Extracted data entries
+-------+
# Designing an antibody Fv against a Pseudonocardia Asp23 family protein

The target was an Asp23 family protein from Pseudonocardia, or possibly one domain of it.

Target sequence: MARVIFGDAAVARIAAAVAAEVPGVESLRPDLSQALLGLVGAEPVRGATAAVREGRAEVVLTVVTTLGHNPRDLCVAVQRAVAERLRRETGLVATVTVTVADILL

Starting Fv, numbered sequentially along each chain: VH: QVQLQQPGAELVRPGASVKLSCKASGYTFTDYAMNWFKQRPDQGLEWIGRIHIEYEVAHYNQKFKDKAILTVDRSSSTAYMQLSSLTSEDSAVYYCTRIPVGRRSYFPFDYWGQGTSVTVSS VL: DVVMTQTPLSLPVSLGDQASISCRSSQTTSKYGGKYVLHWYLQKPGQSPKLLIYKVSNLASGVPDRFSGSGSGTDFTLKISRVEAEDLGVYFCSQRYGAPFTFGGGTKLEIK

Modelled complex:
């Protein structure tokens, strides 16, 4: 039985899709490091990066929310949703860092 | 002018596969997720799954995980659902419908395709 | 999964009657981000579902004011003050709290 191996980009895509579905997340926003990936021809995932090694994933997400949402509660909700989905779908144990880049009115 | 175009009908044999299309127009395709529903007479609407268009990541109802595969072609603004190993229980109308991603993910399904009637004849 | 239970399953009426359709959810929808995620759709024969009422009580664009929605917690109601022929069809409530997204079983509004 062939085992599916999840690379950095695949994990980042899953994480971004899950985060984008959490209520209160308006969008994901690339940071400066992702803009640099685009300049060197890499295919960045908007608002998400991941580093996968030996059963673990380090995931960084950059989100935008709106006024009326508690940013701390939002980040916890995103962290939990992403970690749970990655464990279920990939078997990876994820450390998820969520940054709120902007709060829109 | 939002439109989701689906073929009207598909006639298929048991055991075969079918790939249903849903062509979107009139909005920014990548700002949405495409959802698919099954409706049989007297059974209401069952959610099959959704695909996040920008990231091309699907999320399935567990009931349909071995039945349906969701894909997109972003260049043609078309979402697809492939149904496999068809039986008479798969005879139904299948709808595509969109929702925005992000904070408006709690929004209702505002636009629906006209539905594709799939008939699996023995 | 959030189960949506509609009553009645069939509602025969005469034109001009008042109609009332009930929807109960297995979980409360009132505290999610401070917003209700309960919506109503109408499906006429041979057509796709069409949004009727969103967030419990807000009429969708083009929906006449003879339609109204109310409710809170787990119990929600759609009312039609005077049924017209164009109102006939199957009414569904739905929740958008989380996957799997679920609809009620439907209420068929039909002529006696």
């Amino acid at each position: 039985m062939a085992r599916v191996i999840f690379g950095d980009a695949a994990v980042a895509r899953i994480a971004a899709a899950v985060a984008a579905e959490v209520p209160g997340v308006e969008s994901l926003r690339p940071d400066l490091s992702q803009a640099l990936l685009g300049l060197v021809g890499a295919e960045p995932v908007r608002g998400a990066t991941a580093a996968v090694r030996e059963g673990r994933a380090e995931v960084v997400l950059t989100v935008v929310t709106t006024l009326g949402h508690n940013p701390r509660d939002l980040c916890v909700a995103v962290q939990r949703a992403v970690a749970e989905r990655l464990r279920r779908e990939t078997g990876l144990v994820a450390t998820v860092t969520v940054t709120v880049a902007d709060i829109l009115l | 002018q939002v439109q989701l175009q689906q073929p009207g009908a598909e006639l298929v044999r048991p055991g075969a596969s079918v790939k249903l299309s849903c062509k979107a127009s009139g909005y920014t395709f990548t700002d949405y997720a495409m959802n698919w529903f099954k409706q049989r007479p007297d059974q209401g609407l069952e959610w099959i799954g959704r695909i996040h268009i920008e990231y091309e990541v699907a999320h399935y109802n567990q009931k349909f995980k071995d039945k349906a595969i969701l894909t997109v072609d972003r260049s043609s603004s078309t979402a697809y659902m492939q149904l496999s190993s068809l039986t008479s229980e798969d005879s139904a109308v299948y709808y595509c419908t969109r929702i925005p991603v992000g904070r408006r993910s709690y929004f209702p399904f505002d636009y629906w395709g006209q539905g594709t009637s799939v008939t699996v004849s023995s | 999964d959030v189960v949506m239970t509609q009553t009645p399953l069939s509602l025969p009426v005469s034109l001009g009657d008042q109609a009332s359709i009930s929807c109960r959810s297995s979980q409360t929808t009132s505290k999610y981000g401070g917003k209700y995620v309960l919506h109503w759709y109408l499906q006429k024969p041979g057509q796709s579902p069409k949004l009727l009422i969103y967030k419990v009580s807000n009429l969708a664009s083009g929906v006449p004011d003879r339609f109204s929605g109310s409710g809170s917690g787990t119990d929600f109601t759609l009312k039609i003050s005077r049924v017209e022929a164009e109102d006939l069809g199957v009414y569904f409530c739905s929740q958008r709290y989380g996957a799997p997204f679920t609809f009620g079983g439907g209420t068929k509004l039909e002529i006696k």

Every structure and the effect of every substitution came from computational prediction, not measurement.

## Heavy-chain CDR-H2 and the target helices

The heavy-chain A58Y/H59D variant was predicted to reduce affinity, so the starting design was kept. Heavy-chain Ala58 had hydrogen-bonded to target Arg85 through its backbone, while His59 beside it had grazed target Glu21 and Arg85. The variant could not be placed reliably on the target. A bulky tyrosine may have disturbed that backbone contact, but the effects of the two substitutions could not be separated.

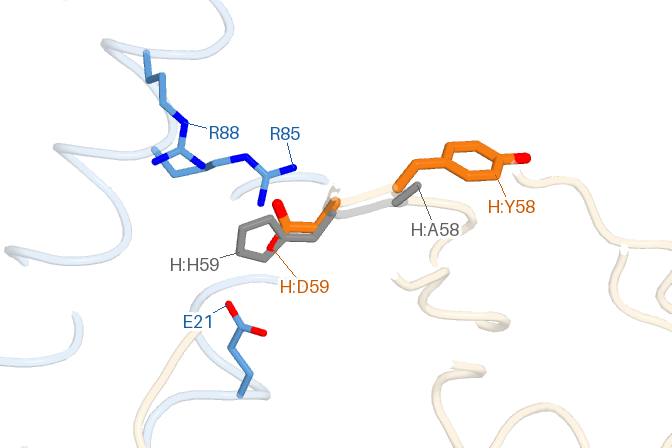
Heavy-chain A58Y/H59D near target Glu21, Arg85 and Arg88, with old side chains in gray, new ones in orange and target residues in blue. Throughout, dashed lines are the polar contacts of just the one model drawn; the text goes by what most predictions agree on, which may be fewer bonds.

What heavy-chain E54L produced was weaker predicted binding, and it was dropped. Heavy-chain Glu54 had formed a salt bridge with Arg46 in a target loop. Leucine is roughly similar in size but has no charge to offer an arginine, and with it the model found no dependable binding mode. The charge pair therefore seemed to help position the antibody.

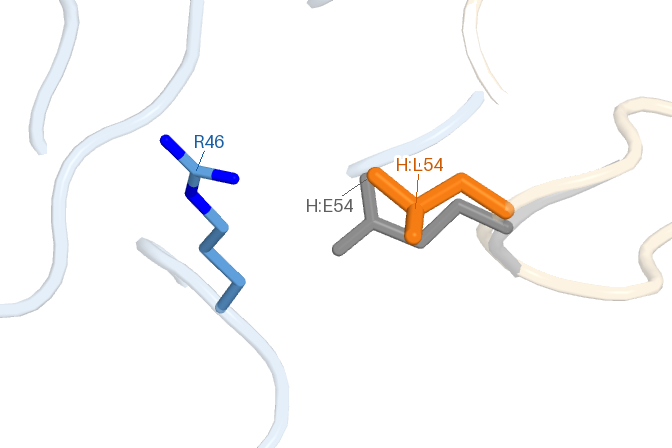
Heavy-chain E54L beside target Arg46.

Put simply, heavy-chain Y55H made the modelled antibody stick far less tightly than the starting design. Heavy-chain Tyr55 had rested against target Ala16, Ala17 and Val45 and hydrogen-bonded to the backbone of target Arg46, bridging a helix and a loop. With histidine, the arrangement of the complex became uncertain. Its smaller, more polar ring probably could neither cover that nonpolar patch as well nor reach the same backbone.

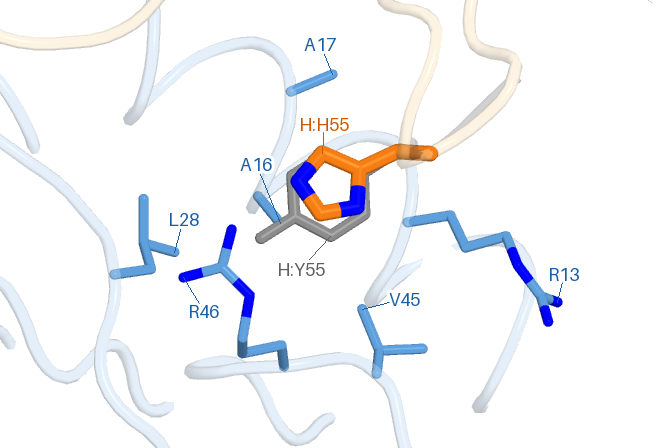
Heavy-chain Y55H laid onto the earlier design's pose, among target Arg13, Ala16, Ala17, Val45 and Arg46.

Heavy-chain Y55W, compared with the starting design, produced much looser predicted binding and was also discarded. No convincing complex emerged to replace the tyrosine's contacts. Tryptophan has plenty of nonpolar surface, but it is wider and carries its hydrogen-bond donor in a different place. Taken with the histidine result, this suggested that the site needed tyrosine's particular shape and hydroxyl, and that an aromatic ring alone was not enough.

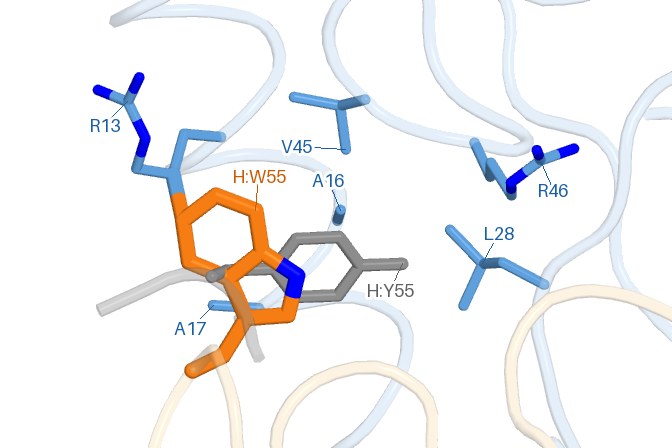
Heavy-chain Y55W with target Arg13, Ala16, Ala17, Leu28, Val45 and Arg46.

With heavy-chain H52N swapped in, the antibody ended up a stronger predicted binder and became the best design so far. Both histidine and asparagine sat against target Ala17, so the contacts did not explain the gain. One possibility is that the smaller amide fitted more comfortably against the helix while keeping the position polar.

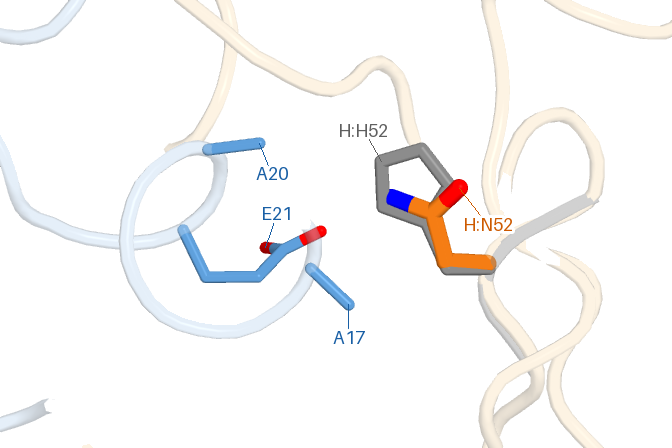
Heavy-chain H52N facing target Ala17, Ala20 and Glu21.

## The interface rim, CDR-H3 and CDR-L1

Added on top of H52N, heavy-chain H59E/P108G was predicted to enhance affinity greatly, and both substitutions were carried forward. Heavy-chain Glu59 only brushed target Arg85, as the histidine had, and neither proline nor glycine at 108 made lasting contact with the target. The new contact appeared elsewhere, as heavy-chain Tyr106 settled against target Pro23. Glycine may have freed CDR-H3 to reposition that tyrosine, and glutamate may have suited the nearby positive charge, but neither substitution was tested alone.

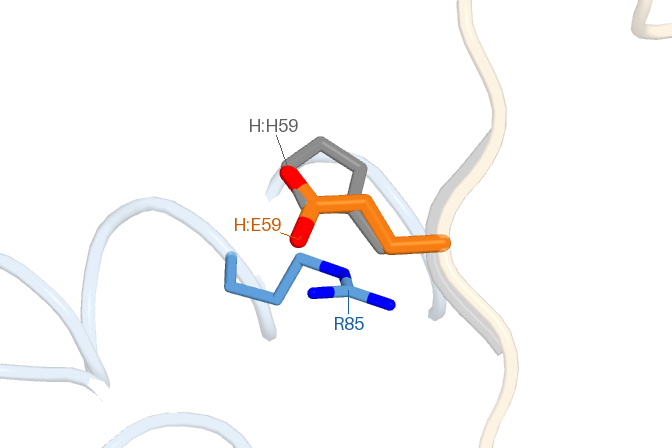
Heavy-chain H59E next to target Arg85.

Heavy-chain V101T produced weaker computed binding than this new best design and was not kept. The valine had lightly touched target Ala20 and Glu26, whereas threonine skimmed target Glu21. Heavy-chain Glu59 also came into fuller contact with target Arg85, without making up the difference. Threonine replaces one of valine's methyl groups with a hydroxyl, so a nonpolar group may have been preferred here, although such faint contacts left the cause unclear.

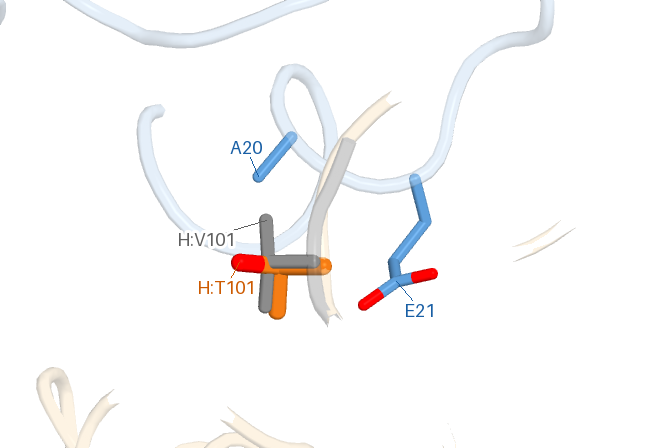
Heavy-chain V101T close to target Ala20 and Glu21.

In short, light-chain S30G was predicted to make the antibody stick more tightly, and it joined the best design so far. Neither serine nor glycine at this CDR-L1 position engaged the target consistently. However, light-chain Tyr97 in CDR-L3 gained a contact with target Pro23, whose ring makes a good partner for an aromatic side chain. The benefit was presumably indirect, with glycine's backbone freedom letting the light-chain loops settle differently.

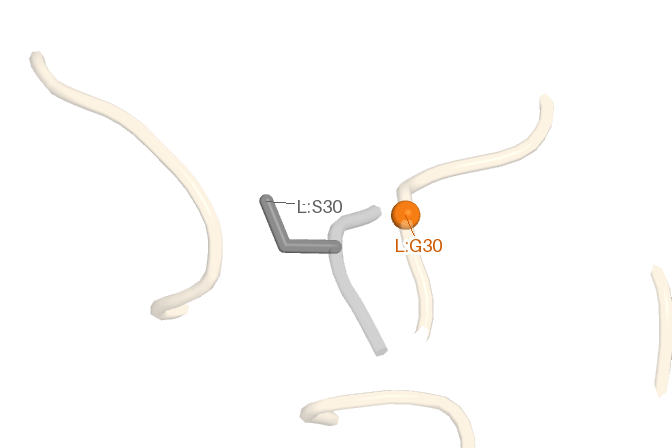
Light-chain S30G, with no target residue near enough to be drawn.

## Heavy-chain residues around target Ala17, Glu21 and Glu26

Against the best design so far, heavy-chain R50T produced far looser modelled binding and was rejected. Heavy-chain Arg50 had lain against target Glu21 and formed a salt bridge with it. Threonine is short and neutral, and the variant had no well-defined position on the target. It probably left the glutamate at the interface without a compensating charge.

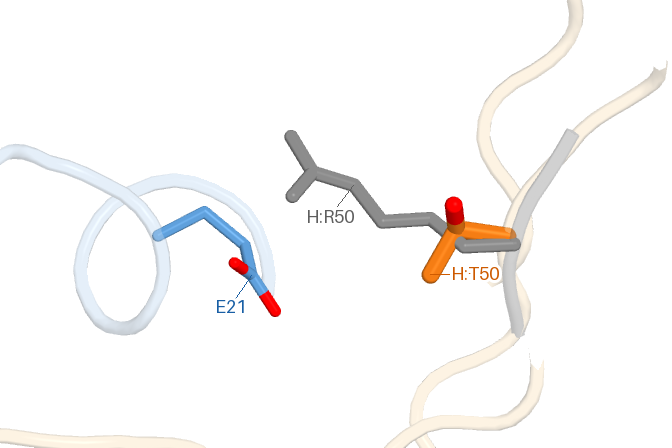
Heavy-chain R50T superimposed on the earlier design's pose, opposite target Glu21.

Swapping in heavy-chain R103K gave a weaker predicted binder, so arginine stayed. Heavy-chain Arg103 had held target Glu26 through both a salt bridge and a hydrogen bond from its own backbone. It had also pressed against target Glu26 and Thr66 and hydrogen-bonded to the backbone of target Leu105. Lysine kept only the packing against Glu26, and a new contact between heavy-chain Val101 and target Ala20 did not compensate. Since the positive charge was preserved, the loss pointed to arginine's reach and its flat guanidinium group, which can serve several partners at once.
+-------+
Work to be completed: Every line that contains the string "residues" should be copied from the records.

Solution for this exercise:
Heavy-chain A58Y/H59D near target Glu21, Arg85 and Arg88, with old side chains in gray, new ones in orange and target residues in blue. Throughout, dashed lines are the polar contacts of just the one model drawn; the text goes by what most predictions agree on, which may be fewer bonds.
## Heavy-chain residues around target Ala17, Glu21 and Glu26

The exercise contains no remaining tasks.